The child care providers who were interviewed for the study said that they felt pressure from parents to make sure that their children did not get injured while playing outside and at times were asked to keep children from participating in vigorous activity to keep them from being injured.
Similarly, child care providers noted that recent stricter licensing codes have resulted in playgrounds being less physically challenging and interesting to children. The new play equipment that was safe according to these standards soon became boring to the children as they quickly mastered it. Teachers noted that children would then start to use equipment in unsafe ways for which it was not intended such as walking up the slide.

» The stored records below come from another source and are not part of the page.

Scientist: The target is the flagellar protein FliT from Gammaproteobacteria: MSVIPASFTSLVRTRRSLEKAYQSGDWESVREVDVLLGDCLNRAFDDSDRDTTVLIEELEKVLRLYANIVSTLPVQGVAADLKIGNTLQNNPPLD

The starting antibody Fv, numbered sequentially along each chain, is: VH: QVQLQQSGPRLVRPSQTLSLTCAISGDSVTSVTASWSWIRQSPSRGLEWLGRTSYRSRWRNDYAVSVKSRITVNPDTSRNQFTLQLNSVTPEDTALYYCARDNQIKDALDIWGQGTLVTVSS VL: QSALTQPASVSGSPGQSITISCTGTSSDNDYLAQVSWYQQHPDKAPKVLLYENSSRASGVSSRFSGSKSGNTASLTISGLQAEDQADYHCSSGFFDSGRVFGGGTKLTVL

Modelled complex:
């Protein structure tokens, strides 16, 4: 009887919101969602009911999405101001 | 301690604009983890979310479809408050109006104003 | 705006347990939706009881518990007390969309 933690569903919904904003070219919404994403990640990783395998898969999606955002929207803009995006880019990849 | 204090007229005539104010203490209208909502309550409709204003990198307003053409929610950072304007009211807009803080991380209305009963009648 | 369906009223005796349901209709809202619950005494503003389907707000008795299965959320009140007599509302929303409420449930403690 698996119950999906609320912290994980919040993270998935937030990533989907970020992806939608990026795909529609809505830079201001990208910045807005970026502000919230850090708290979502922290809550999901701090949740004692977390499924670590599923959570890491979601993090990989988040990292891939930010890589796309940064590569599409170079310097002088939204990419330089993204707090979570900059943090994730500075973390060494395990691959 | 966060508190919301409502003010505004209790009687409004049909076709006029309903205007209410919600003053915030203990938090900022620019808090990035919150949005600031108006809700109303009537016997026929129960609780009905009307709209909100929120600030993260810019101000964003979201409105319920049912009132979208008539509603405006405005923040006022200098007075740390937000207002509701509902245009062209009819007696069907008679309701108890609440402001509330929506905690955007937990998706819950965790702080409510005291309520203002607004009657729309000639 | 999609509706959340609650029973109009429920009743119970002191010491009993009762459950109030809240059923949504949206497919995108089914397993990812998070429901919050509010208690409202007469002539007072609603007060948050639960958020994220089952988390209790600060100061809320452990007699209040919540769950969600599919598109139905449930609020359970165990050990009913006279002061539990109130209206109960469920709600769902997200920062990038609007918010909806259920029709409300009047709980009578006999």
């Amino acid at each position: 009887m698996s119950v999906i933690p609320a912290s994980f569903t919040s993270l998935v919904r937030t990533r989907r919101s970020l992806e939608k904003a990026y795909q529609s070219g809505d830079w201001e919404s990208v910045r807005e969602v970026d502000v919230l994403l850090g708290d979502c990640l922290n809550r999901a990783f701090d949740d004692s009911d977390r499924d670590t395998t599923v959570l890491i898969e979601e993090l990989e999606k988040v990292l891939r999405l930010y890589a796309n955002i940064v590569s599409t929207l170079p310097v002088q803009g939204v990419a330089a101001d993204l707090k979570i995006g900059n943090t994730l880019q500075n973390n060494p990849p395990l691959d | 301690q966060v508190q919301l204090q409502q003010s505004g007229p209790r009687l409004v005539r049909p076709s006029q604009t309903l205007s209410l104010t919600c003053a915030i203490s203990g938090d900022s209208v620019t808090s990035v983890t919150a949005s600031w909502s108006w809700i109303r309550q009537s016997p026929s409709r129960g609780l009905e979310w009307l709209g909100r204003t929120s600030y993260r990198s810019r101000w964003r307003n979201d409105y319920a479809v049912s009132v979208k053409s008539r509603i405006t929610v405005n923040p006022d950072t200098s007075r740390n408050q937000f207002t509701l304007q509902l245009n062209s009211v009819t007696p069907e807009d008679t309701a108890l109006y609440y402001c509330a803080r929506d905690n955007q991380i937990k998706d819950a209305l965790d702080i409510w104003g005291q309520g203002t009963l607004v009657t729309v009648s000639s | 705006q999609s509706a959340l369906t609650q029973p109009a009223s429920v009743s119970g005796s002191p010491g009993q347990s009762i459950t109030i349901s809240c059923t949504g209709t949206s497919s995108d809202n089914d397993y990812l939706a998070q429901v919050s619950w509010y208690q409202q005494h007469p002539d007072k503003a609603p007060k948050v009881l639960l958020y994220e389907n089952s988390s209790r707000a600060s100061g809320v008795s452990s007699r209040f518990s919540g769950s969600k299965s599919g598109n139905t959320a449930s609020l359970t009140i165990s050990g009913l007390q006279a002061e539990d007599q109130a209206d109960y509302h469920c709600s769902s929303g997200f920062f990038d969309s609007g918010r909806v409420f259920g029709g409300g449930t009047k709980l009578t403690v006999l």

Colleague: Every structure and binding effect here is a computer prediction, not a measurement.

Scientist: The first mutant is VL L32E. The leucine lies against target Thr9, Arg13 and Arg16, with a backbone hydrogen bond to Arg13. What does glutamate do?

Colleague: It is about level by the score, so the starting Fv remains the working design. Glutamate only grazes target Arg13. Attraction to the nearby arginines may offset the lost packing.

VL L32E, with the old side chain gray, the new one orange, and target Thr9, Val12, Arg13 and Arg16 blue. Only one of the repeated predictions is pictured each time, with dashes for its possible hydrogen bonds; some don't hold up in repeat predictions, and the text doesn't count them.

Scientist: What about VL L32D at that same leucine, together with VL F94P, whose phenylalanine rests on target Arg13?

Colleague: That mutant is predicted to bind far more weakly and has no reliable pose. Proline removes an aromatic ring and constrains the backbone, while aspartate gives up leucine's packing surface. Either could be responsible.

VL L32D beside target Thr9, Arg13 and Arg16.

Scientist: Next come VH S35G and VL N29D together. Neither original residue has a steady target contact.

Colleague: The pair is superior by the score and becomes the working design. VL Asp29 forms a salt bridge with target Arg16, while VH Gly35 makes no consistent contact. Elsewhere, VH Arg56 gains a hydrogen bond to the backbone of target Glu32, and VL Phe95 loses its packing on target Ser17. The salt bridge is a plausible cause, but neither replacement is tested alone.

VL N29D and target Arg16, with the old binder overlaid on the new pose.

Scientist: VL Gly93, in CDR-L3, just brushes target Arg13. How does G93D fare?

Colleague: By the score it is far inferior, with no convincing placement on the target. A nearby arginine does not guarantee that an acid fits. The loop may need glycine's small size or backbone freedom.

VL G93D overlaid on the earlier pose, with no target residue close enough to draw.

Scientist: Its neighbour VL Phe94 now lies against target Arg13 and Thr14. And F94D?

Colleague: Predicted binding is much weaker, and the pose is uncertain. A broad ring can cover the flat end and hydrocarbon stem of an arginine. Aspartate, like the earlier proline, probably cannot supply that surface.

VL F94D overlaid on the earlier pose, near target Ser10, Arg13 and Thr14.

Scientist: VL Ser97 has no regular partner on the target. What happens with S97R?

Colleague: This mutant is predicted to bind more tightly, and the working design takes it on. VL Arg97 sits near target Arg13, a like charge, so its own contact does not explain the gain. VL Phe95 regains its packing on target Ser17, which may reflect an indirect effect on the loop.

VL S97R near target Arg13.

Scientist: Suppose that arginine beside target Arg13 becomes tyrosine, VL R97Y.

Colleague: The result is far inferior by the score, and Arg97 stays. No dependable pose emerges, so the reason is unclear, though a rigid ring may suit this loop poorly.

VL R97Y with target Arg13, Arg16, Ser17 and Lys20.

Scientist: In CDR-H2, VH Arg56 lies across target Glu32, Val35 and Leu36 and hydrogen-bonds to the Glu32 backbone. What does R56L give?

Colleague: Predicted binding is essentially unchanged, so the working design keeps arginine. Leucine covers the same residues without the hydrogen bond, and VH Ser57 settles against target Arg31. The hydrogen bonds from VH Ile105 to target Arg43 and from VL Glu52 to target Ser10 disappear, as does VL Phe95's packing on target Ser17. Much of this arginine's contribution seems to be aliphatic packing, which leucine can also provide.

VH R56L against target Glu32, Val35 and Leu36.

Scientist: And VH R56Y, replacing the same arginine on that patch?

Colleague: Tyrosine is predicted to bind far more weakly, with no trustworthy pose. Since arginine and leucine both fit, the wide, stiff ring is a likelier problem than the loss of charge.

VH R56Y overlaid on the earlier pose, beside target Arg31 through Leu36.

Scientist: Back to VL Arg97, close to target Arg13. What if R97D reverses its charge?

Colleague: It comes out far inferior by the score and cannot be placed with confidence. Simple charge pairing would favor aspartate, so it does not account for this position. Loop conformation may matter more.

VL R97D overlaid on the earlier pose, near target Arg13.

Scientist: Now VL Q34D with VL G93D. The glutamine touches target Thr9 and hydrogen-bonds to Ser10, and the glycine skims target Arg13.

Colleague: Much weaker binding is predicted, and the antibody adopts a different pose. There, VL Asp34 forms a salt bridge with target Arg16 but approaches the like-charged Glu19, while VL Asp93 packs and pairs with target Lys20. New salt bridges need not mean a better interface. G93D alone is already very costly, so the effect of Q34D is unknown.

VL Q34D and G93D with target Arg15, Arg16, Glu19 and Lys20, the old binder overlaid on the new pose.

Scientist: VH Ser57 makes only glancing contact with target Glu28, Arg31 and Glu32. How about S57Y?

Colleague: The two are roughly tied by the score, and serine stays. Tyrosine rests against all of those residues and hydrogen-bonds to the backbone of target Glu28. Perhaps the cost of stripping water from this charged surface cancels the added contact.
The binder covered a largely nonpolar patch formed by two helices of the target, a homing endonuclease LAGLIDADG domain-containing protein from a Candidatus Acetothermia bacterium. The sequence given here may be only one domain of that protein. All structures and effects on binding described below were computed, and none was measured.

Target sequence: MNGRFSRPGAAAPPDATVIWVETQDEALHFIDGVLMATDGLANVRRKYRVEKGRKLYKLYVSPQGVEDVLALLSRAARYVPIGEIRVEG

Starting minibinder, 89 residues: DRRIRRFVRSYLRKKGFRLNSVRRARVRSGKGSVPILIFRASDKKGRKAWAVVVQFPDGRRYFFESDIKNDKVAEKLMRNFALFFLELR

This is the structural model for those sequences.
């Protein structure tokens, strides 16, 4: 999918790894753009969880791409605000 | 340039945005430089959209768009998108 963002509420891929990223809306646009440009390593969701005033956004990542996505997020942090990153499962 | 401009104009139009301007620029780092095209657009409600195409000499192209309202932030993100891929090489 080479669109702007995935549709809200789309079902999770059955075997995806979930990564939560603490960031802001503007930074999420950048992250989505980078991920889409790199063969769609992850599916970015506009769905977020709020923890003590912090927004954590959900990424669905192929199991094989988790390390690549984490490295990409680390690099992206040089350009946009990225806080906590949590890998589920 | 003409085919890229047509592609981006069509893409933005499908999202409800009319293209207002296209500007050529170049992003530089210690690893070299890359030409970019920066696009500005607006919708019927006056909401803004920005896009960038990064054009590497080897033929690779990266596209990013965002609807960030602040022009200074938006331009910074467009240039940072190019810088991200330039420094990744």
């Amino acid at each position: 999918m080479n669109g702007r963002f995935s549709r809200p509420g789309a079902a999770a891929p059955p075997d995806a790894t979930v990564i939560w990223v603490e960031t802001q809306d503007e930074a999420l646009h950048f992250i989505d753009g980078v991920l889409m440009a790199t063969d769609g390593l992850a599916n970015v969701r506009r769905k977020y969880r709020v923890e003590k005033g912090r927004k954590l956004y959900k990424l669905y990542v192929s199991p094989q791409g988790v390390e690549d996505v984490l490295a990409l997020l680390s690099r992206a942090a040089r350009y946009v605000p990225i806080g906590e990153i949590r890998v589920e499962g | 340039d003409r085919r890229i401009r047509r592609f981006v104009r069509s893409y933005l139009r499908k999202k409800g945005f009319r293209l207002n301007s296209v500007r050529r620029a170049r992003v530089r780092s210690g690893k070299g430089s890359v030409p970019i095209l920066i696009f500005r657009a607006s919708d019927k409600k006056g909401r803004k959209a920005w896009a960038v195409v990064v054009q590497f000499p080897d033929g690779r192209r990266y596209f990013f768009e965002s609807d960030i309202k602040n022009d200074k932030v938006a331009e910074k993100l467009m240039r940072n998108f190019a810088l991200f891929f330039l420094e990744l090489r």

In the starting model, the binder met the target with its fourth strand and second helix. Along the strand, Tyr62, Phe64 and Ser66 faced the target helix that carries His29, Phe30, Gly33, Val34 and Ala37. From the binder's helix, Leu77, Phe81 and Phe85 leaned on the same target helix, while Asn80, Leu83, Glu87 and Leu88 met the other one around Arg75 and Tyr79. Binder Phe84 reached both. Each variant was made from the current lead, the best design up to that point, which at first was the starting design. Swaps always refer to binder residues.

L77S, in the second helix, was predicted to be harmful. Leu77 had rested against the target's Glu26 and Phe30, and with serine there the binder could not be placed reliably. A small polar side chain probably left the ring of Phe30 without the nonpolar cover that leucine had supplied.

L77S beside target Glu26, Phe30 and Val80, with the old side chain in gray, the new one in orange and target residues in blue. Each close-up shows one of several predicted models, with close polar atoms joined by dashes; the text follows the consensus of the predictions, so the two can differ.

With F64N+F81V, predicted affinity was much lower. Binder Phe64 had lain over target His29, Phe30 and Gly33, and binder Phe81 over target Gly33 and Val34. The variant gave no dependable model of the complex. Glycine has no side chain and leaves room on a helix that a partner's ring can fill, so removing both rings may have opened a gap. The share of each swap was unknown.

“Child care providers mentioned that they appreciated having state inspections of their playground equipment and strict licensing codes because it helped them feel confident about the safety of the equipment,” says Copeland. “But several of them expressed how overly strict standards had rendered some of the equipment unchallenging and uninteresting to the children, which hampered the children’s physical activity.”
Another issue discovered during the study was that care providers felt pressured by parents (both upper-and lower-income) and early-learning state standards to prioritize academic classroom learning over outdoor and active playtime.
Several of the care providers agreed with this goal in principle, but they also recognized that children learned through active play and that the energy release and creative stimulation of outdoor activities helped place children in a better mindset to learn and concentrate later either indoors or outdoors,” says Copeland. “We were surprised to find such a strong focus on academics for children as young as 3-years-old. At this age, most children don’t know how to skip, and are still learning how to share and negotiate peer relationships. Yet teachers told us that many parents wanted to know what their child ‘learned’ that day, but were not interested in whether they had gone outside, or had mastered fundamental gross motor skills.”
Many of the participants also cited budgetary reasons for why their centers could not offer children optimal physical activity opportunities. Most centers had tight operating margins and could not afford equipment for the children to play on. Yet Copeland does not feel the financial barriers present an insurmountable barrier to children’s physical activity in child care. “There are plenty of things centers can do to encourage physical activity that cost little to no money—such as putting on a dance CD, taking nature walks, running races on the playground, or learning how to skip.”
Copeland and her team say that these findings show that there may be a need to reset the balance of the priorities of injury prevention and kindergarten readiness with physical activity promotion. She says, “Given that childhood obesity is a national epidemic and a major cause of childhood morbidity, and that time in child care may be the child’s only opportunity for outdoor play, licensing standards may need to explicitly promote physical activity in as much detail as is devoted to safety.
“An important message from this study is that well-intentioned policies may have unintended consequences for preschool-aged children's physical development. Daily physical activity is essential for preschool-aged children's development and for preventing obesity, yet parents’ and teachers’ concerns about injury and school-readiness may be keeping children from being physically active. In essence, in ensuring that young children are smart and safe, we may also be keeping them sedentary.”
The Robert Wood Johnson Foundation Physician Faculty Scholars program strengthens the leadership and academic productivity of junior medical school faculty dedicated to improving health and health care. Under the program, scholars receive funds to support a research project, receive national and local mentorship, and work with other talented scholars. For more information, visit http://rwjfpfsp.stanford.edu/.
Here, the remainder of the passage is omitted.